Personal information
- Born: 8 August 1983 (age 43)

Sport
- Sport: Field hockey
- Position: Halfback

Senior career
- Years: Team / Caps / Goals
- –: Marienburger SC / - / -

National team
- Years: Team / Caps / Goals
- –: India / 147 / (52)

Medal record
Men's field hockey
Representing India
Asian Games
| Bronze medal – third place | 2010 Guangzhou | Team |
Asia Cup
| Gold medal – first place | 2007 Chennai | Team |
Asian Champions Trophy
| Gold medal – first place | 2011 Ordos City |  |
Commonwealth Games
| Silver medal – second place | 2010 Delhi | Team |
Champions Challenge
| Bronze medal – third place | 2007 Belgium | Team |
| Bronze medal – third place | 2009 Salta | Team |
Sultan Azlan Shah Cup
| Gold medal – first place | 2010 Malaysia | Team |

= Rajpal Singh =

Indian field hockey player

Rajpal Singh (born 8 August 1983) is a former captain of India national hockey team. He plays from the forward (front line) position. He is an Arjuna Award winner. He is a graduate from Chandigarh's SGGS Khalsa College and a product of Shivalik Public School. Rajpal Singh hogged the limelight with a sterling show at his first international outing at the 2001 Youth Asia Cup. India won the Cup at Ipoh, Malaysia, where he was the 'Player of the Tournament', with seven goals. Rajpal Singh was in the news before the home world cup, as he unitedly led his team's fight for its rights with the hockey administrators.

==Career==

=== Beginning ===
Younger son of a retired policeman, Rajpal represented Chandigarh in Junior Nationals. After the Hobart Junior World Cup gold, he joined Indian Oil Corporation. A long wait for his senior debut ended when, under the tutelage of Rajinder Singh Jr., he travelled to the 2005 Sultan Azlan Shah Cup.

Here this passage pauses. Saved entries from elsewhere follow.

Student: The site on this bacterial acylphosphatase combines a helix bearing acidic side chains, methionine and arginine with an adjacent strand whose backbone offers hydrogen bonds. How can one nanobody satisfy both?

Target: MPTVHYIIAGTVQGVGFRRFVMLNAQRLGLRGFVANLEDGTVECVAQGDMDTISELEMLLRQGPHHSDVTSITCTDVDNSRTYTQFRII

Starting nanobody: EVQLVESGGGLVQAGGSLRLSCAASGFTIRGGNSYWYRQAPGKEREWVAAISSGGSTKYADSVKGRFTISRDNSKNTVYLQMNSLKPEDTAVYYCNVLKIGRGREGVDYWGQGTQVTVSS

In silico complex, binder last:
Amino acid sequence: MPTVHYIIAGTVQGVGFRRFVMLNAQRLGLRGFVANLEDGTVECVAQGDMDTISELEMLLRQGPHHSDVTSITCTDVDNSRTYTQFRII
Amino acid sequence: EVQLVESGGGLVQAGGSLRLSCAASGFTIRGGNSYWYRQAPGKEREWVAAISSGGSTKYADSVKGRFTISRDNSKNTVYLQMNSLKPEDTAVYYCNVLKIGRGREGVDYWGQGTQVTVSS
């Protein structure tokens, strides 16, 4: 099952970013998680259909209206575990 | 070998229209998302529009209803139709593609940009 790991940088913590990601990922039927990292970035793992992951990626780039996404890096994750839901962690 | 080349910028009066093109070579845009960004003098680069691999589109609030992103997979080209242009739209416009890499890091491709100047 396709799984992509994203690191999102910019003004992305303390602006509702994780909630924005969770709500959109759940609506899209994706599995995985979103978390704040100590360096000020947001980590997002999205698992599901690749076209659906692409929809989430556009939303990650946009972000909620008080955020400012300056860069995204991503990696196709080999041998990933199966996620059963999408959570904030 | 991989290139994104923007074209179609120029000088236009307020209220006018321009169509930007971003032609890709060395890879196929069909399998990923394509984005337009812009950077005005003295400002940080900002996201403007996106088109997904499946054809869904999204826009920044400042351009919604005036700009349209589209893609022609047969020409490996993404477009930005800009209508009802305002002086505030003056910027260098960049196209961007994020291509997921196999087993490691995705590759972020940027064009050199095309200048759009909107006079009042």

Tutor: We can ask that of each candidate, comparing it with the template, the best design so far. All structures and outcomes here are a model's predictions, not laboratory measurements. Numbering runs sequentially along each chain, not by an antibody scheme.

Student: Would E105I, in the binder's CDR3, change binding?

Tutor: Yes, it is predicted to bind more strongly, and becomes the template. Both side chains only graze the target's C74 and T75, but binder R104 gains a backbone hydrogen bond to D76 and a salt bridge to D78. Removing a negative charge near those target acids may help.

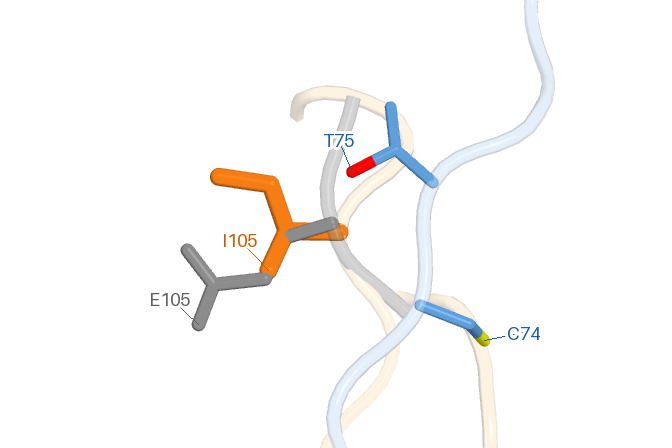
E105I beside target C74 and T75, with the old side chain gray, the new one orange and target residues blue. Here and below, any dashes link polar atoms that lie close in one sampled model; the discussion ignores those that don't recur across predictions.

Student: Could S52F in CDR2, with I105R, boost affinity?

He succeeded Deepak Thakur at the right wing.

In fall 2007, he played in the German second division (2. Bundesliga) for Marienburger SC, Cologne. In the first round, he scored four times. With Adrian D'Souza, Bimal Lakra and William Xalco, there played four Indians for this club. Rajpal was one of many Indians in 2007 who played in Germany in preparation for the Olympic Games 2008 in China.

===2010===

====FIH World Cup====
He became captain of national team after replacing Sandeep Singh just before the FIH world cup 2010 in New Delhi but India finished 8th.

====Sultan Azlan Shah Cup====
Under the captaincy of Rajpal, the Indian team regained their title as they emerged joint winners along with Korea in a rain-affected final at the 19th edition of Sultan Azlan Shah Cup. In one of the group matches, the Indian team defeated the Australian team 4–3.

====Commonwealth Games====
Under his captaincy, the Indian team entered into semifinal of Commonwealth Games, Delhi after defeating Pakistan by 7-4. It persuaded against the England in the semifinals to be the first team to make sure of a medal for India in CWG Hockey history. But the final was a washout with India going down 8-0 against the mighty Australia.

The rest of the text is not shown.